Можно также сказать, что комплекс – из теологического мира, где уместны онтологические вопросы: что? где? когда? почему? Комплексу ничего не надо – он живёт, не имея субъекта своего порождения. Системы живут в телеологическом мире, где господствуют деятельностные вопросы: зачем? для чего? с какой целью?

По счастью, системам свойственен процесс оестествления. В гуманитарной сфере это проявляется в традициях, ритуалах, обычаях, привычках, утерявших своё назначение, но соблюдаемых нами. С большой натяжкой можно сказать, что язык – лингвистическая система (грамматическая, фонетическая и т.д.), а речь – оестествлённый язык.

Нередко мы пытаемся представить себе комплекс как систему, обискусствить его. Самый наглядный пример – агрокультура. Естественный пастбищный комплекс жвачных мы обискусствляем: пастухами, собаками, дойками, кормами, кормовыми добавками и прочими акссесуарами, стадам в национальном парке Серенггети излишними.

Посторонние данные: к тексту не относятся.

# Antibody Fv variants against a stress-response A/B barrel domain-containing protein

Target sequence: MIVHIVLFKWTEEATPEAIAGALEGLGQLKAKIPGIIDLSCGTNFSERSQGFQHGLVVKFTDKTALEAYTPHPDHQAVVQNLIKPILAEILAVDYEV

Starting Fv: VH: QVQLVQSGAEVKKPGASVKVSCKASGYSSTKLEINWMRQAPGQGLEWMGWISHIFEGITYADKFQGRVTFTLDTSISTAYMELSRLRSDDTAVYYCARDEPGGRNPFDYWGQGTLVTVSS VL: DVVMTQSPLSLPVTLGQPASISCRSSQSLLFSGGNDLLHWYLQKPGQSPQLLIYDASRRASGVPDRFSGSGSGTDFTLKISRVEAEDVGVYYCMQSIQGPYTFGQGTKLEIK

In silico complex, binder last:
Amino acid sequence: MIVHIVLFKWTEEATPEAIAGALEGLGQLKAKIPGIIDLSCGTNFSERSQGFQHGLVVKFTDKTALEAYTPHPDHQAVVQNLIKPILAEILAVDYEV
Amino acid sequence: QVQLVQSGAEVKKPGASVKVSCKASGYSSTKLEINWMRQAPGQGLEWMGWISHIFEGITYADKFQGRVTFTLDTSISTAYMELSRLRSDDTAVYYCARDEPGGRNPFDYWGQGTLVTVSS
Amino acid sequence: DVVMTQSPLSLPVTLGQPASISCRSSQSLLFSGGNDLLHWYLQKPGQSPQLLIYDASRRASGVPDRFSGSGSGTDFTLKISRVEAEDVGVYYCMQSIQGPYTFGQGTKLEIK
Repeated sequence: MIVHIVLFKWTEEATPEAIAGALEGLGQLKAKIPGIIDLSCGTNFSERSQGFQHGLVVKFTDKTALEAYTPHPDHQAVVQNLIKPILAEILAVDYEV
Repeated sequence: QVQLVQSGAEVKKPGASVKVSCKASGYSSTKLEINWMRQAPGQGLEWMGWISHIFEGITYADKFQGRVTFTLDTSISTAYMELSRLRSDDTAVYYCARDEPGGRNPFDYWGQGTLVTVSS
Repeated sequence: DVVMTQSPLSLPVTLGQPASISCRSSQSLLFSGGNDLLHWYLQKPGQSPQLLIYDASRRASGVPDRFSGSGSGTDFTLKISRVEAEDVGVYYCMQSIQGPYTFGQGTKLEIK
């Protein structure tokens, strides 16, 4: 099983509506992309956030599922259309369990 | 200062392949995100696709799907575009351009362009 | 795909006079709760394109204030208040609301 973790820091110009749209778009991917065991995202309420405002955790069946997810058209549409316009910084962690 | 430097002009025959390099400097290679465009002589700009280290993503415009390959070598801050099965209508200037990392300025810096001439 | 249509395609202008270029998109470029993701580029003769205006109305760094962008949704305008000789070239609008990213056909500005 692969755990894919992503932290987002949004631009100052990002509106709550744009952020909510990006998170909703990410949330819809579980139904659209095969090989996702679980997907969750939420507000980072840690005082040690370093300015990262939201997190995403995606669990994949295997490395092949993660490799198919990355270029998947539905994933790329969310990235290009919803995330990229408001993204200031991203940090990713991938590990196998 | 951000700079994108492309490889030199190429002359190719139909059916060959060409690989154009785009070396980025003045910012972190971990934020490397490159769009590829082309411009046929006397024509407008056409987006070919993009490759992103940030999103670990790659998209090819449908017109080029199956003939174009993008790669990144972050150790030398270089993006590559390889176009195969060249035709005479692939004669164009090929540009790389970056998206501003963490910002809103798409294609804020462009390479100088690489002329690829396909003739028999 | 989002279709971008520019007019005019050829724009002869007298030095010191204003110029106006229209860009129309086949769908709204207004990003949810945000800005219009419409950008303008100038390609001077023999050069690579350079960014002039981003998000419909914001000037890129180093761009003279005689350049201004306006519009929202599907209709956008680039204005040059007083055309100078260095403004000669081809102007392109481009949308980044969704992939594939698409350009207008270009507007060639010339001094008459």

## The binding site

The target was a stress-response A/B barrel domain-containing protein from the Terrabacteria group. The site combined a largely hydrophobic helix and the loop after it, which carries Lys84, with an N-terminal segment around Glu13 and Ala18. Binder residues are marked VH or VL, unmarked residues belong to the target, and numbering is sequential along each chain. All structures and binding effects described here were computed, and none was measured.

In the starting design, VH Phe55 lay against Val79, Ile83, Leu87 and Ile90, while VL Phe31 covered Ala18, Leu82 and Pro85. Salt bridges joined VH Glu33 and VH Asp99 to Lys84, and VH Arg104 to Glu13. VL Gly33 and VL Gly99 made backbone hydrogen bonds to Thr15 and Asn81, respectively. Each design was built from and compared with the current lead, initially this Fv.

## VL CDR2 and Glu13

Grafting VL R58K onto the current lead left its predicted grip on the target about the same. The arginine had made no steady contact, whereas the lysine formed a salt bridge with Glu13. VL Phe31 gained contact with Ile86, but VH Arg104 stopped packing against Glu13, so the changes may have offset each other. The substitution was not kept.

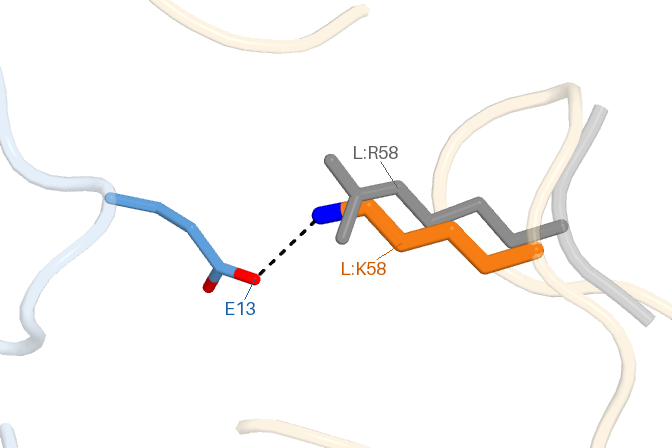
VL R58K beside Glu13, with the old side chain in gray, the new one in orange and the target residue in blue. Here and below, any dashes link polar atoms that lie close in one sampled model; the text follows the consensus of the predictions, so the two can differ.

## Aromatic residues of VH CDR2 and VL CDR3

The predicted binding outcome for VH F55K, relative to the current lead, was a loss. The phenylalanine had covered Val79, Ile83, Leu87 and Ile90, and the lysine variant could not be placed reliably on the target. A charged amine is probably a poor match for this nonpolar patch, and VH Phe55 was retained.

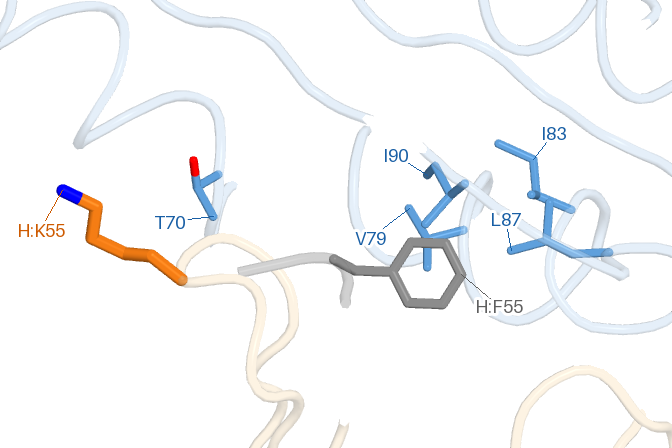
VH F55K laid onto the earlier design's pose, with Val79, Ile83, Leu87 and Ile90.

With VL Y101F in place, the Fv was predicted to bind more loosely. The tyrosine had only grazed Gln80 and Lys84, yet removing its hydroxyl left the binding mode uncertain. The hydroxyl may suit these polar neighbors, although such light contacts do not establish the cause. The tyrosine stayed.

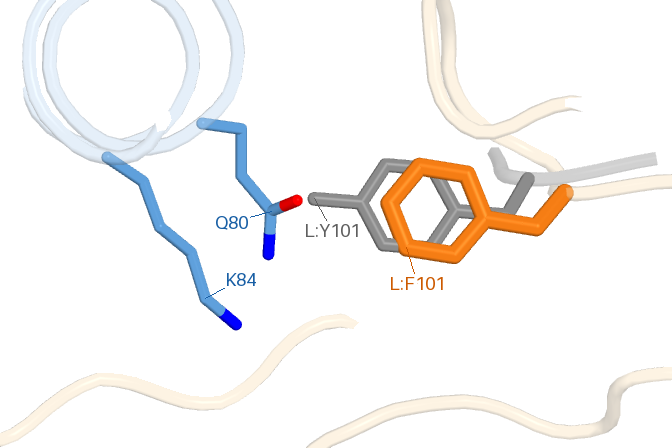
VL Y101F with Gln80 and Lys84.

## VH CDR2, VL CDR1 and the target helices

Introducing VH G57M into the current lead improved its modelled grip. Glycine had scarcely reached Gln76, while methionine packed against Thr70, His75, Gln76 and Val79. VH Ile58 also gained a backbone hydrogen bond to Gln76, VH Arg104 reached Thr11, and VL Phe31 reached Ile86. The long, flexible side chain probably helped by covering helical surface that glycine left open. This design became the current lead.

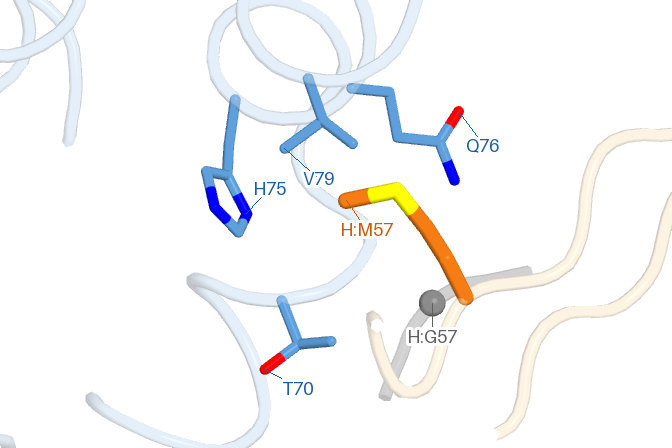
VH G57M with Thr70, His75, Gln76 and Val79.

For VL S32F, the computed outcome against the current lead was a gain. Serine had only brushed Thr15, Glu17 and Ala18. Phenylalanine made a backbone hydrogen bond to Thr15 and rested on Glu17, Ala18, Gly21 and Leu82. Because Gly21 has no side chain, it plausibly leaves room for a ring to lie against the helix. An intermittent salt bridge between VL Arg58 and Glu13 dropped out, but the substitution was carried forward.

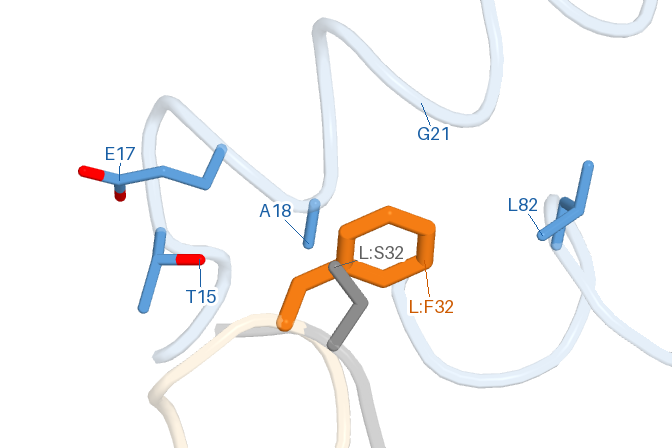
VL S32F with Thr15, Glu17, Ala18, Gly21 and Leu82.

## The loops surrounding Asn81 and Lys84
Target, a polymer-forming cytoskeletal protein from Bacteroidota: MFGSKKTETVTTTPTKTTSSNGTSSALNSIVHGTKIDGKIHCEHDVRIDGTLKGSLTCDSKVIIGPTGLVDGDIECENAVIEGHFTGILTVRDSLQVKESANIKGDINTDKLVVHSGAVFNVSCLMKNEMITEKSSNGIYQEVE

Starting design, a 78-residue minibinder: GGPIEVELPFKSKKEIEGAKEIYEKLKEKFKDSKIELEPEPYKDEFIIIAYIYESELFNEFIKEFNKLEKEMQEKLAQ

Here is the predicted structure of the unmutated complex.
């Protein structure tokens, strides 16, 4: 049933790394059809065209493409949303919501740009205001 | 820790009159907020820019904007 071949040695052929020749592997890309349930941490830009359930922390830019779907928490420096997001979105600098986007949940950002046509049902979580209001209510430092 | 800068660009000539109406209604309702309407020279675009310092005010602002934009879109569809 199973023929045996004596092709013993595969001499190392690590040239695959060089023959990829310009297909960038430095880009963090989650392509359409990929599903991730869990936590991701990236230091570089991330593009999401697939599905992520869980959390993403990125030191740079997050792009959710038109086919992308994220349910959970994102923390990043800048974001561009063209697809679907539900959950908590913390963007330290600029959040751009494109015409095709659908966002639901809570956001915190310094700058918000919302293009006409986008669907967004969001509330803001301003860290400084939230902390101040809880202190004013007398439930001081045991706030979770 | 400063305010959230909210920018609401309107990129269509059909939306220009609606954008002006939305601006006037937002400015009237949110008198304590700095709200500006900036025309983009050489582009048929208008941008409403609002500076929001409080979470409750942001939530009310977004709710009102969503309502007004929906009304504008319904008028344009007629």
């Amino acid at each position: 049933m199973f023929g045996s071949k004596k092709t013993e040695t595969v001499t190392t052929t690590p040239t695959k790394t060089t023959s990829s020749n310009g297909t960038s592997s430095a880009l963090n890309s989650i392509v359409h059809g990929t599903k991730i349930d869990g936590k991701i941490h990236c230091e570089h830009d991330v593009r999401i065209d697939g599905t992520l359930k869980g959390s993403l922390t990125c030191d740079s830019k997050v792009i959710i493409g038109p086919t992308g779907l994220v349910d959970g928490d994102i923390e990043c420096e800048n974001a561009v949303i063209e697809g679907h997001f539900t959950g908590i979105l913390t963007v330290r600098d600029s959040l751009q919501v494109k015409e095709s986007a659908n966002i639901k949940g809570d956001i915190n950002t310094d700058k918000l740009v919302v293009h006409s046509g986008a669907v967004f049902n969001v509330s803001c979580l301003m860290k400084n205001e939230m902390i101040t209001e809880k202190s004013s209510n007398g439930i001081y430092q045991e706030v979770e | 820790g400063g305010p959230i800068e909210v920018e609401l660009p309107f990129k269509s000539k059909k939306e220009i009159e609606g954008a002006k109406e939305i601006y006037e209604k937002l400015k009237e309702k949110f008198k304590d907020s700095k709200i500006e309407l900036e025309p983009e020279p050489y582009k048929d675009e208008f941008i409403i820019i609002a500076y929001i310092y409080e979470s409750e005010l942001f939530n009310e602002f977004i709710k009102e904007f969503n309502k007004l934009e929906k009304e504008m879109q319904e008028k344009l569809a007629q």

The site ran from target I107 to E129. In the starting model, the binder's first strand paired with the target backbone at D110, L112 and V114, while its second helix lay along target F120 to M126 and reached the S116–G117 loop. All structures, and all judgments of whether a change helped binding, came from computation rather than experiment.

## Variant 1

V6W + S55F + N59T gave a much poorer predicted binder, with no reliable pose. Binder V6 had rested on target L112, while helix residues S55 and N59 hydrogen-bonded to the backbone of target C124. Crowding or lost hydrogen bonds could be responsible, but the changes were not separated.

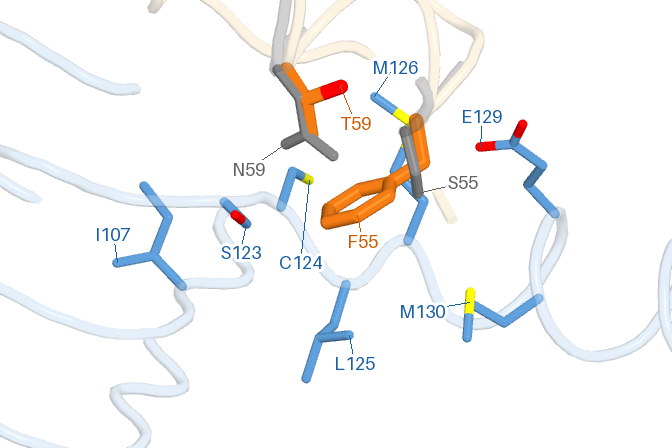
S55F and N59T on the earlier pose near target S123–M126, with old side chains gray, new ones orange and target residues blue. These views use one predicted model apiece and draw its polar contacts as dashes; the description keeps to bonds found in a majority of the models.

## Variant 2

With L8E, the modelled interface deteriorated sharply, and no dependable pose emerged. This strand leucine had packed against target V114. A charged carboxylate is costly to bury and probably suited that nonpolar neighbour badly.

Начиная с Людвига фон Берталанфи и его общей теории систем, системная парадигма непрерывно усложняется. Сам Берталанфи, находясь между механицизмом и витализмом, считал и то и другое неприемлимым для себя, и это очень важно для понимания того, что он понимал под системной парадигмой, состоящей из:

- материала

- морфологии (структуры, разнообразия) материала

- организованности материала

- процессов

- связей

- функций

В принципе системный анализ можно начинать с любого «шелфа» системной парадигмы.

В естественных науках (биология, физическая география, экология) привычно, однако, идти от материала, вот почему практически все естественники – морфологи.

В менеджменте принято начинать системный анализ с процессов, так как объектом управления по существу являются процессы и изменения, прежде всего, процесс развития.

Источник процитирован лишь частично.